One can see that the entire continuous frequency range

$-\infty <\omega _{a}<+\infty$ is mapped onto the fundamental frequency interval

$-{\frac {\pi }{T}}<\omega _{d}<+{\frac {\pi }{T}}.$ The continuous-time filter frequency $\omega _{a}=0$ corresponds to the discrete-time filter frequency $\omega _{d}=0$ and the continuous-time filter frequency $\omega _{a}=\pm \infty$ correspond to the discrete-time filter frequency $\omega _{d}=\pm \pi /T.$ One can also see that there is a nonlinear relationship between $\omega _{a}\$ and $\omega _{d}.$ This effect of the bilinear transform is called frequency warping. The continuous-time filter can be designed to compensate for this frequency warping by setting $\omega _{a}={\frac {2}{T}}\tan \left(\omega _{d}{\frac {T}{2}}\right)$ for every frequency specification that the designer has control over (such as corner frequency or center frequency). This is called pre-warping the filter design.

It is possible, however, to compensate for the frequency warping by pre-warping a frequency specification $\omega _{0}$ (usually a resonant frequency or the frequency of the most significant feature of the frequency response) of the continuous-time system. These pre-warped specifications may then be used in the bilinear transform to obtain the desired discrete-time system. When designing a digital filter as an approximation of a continuous time filter, the frequency response (both amplitude and phase) of the digital filter can be made to match the frequency response of the continuous filter at a specified frequency $\omega _{0}$ , as well as matching at DC, if the following transform is substituted into the continuous filter transfer function.

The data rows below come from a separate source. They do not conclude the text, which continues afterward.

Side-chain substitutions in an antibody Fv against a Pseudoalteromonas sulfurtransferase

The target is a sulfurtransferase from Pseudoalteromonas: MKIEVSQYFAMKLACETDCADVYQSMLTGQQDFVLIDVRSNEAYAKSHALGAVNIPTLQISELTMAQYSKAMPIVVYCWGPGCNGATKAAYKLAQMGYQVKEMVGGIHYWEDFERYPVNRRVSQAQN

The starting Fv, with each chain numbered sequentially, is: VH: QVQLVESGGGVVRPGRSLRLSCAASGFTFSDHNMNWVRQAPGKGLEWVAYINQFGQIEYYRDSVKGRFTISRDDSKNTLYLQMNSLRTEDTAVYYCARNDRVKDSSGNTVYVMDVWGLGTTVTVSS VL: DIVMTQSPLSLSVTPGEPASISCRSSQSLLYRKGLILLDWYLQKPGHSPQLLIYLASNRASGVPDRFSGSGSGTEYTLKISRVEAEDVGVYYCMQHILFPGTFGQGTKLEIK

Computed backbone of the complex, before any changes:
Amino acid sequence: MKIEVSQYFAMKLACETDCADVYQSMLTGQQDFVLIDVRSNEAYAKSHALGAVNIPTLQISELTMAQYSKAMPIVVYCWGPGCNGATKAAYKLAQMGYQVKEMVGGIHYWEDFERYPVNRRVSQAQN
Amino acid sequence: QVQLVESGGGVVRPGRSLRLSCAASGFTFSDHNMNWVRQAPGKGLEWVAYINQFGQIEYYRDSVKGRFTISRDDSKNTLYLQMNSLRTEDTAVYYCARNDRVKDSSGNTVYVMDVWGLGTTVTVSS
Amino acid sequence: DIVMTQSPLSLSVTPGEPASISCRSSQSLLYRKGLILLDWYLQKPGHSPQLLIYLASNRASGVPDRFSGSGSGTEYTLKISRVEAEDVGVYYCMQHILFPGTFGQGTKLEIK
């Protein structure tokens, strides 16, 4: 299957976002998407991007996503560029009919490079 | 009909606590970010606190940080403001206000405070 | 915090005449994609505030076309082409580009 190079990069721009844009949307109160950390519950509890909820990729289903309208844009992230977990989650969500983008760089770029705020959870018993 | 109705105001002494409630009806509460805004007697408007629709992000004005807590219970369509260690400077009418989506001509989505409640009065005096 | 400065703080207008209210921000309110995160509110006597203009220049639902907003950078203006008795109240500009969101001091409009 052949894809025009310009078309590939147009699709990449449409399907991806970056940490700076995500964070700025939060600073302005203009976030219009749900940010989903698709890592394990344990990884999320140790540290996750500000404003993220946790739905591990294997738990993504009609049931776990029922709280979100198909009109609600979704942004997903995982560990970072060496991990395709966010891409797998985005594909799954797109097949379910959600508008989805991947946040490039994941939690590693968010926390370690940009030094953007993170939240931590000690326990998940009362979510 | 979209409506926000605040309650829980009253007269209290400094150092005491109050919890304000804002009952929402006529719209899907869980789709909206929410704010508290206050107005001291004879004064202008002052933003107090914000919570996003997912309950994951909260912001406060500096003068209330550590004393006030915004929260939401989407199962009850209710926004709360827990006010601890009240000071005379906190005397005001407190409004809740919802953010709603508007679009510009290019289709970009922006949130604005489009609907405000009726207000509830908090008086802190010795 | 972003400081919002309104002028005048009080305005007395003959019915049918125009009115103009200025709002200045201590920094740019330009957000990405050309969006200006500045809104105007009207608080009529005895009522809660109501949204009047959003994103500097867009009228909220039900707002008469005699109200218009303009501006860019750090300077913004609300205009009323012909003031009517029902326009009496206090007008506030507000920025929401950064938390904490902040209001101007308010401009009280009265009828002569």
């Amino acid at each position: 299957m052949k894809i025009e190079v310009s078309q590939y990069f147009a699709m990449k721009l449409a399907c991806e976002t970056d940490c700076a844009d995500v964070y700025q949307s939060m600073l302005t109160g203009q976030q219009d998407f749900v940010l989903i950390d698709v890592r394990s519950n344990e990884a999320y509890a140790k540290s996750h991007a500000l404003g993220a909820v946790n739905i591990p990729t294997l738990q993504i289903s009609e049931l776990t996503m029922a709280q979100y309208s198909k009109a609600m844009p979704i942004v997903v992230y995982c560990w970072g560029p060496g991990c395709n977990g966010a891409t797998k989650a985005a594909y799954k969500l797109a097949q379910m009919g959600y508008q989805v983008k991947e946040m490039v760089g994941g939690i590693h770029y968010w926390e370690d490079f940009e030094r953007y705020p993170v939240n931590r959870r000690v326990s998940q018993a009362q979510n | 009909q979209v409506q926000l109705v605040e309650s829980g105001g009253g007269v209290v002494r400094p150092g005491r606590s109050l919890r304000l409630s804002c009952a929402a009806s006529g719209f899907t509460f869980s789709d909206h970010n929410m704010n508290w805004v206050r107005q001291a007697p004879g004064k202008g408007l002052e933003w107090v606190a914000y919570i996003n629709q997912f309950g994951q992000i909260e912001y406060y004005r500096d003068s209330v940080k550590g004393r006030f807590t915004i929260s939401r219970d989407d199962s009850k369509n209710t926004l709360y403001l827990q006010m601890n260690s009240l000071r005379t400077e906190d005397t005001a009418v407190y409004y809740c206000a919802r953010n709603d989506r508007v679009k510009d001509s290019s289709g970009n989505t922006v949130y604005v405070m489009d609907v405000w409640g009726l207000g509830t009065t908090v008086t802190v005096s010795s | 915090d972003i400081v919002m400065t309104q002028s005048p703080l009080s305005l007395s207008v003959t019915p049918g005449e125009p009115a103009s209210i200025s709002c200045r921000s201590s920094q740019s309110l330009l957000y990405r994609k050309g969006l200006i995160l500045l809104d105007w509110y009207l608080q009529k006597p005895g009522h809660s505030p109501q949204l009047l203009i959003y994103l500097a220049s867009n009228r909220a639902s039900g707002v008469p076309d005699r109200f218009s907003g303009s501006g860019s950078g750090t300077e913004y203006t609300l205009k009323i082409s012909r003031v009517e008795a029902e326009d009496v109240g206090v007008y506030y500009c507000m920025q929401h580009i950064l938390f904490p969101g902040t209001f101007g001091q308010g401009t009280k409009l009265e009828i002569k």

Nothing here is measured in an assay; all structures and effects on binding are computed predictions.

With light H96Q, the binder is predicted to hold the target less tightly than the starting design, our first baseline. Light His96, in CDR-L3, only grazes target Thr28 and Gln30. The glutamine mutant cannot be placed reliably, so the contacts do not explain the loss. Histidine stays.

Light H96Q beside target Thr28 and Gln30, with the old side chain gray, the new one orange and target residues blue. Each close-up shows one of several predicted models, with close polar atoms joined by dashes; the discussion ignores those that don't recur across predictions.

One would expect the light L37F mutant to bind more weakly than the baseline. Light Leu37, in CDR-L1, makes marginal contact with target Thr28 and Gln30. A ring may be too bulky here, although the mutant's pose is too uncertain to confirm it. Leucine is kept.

This is a modified version of Tustin's transform shown above.

$s\leftarrow {\frac {\omega _{0}}{\tan \left({\frac {\omega _{0}T}{2}}\right)}}{\frac {z-1}{z+1}}.$ However, note that this transform becomes the original transform

$s\leftarrow {\frac {2}{T}}{\frac {z-1}{z+1}}$ as $\omega _{0}\to 0$ .

The main advantage of the warping phenomenon is the absence of aliasing distortion of the frequency response characteristic, such as observed with Impulse invariance.